The response must contain every line of the records that follow, duplicated exactly.

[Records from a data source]
_ _ _ _

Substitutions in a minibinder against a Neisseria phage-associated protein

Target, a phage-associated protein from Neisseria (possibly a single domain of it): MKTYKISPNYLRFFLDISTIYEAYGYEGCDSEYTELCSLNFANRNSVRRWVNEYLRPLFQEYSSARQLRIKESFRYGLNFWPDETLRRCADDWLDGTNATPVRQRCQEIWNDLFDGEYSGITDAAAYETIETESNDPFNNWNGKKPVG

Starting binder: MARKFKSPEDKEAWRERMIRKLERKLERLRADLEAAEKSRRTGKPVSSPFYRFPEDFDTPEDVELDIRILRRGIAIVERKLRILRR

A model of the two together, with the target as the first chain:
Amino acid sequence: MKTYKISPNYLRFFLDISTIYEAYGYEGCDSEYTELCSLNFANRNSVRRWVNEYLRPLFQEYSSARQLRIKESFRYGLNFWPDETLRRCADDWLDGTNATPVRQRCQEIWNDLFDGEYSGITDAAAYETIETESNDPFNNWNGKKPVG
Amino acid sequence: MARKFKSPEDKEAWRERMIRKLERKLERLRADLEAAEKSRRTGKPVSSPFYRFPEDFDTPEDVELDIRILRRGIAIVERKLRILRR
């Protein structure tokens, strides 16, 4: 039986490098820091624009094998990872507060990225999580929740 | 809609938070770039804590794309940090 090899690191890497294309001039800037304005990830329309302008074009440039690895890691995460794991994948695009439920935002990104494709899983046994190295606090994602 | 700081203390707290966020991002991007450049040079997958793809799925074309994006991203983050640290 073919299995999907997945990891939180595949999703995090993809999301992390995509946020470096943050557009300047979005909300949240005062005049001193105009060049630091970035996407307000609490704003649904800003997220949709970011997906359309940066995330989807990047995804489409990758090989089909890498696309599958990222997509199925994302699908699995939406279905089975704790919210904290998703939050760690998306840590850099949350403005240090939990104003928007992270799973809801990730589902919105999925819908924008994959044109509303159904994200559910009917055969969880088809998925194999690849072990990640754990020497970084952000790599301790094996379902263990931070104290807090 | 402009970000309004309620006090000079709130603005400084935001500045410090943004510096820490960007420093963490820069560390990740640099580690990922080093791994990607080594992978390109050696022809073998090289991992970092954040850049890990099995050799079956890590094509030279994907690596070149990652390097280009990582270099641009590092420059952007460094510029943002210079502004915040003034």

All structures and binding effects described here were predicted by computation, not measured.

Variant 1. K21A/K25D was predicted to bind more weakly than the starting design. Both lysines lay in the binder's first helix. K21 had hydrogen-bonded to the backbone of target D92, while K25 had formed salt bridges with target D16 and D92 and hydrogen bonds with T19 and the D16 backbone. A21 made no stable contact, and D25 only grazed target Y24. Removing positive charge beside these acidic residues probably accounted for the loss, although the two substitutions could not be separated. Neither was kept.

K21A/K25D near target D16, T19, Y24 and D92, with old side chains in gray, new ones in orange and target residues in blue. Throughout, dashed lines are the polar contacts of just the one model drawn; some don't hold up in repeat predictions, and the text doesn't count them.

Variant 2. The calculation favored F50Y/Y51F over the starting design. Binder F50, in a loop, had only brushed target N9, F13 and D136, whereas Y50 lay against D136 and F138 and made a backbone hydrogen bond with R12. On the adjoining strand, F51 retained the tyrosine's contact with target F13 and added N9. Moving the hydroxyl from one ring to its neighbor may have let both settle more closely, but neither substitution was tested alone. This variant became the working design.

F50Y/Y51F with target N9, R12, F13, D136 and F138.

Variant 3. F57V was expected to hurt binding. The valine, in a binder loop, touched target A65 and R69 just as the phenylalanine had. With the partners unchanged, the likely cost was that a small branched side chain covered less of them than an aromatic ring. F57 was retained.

_ _ _ _

→ **Written response**
Substitutions in a minibinder against a Neisseria phage-associated protein

Target, a phage-associated protein from Neisseria (possibly a single domain of it): MKTYKISPNYLRFFLDISTIYEAYGYEGCDSEYTELCSLNFANRNSVRRWVNEYLRPLFQEYSSARQLRIKESFRYGLNFWPDETLRRCADDWLDGTNATPVRQRCQEIWNDLFDGEYSGITDAAAYETIETESNDPFNNWNGKKPVG

Starting binder: MARKFKSPEDKEAWRERMIRKLERKLERLRADLEAAEKSRRTGKPVSSPFYRFPEDFDTPEDVELDIRILRRGIAIVERKLRILRR

A model of the two together, with the target as the first chain:
Amino acid sequence: MKTYKISPNYLRFFLDISTIYEAYGYEGCDSEYTELCSLNFANRNSVRRWVNEYLRPLFQEYSSARQLRIKESFRYGLNFWPDETLRRCADDWLDGTNATPVRQRCQEIWNDLFDGEYSGITDAAAYETIETESNDPFNNWNGKKPVG
Amino acid sequence: MARKFKSPEDKEAWRERMIRKLERKLERLRADLEAAEKSRRTGKPVSSPFYRFPEDFDTPEDVELDIRILRRGIAIVERKLRILRR
């Protein structure tokens, strides 16, 4: 039986490098820091624009094998990872507060990225999580929740 | 809609938070770039804590794309940090 090899690191890497294309001039800037304005990830329309302008074009440039690895890691995460794991994948695009439920935002990104494709899983046994190295606090994602 | 700081203390707290966020991002991007450049040079997958793809799925074309994006991203983050640290 073919299995999907997945990891939180595949999703995090993809999301992390995509946020470096943050557009300047979005909300949240005062005049001193105009060049630091970035996407307000609490704003649904800003997220949709970011997906359309940066995330989807990047995804489409990758090989089909890498696309599958990222997509199925994302699908699995939406279905089975704790919210904290998703939050760690998306840590850099949350403005240090939990104003928007992270799973809801990730589902919105999925819908924008994959044109509303159904994200559910009917055969969880088809998925194999690849072990990640754990020497970084952000790599301790094996379902263990931070104290807090 | 402009970000309004309620006090000079709130603005400084935001500045410090943004510096820490960007420093963490820069560390990740640099580690990922080093791994990607080594992978390109050696022809073998090289991992970092954040850049890990099995050799079956890590094509030279994907690596070149990652390097280009990582270099641009590092420059952007460094510029943002210079502004915040003034």

All structures and binding effects described here were predicted by computation, not measured.

Variant 1. K21A/K25D was predicted to bind more weakly than the starting design. Both lysines lay in the binder's first helix. K21 had hydrogen-bonded to the backbone of target D92, while K25 had formed salt bridges with target D16 and D92 and hydrogen bonds with T19 and the D16 backbone. A21 made no stable contact, and D25 only grazed target Y24. Removing positive charge beside these acidic residues probably accounted for the loss, although the two substitutions could not be separated. Neither was kept.

K21A/K25D near target D16, T19, Y24 and D92, with old side chains in gray, new ones in orange and target residues in blue. Throughout, dashed lines are the polar contacts of just the one model drawn; some don't hold up in repeat predictions, and the text doesn't count them.

Variant 2. The calculation favored F50Y/Y51F over the starting design. Binder F50, in a loop, had only brushed target N9, F13 and D136, whereas Y50 lay against D136 and F138 and made a backbone hydrogen bond with R12. On the adjoining strand, F51 retained the tyrosine's contact with target F13 and added N9. Moving the hydroxyl from one ring to its neighbor may have let both settle more closely, but neither substitution was tested alone. This variant became the working design.

F50Y/Y51F with target N9, R12, F13, D136 and F138.

Variant 3. F57V was expected to hurt binding. The valine, in a binder loop, touched target A65 and R69 just as the phenylalanine had. With the partners unchanged, the likely cost was that a small branched side chain covered less of them than an aromatic ring. F57 was retained.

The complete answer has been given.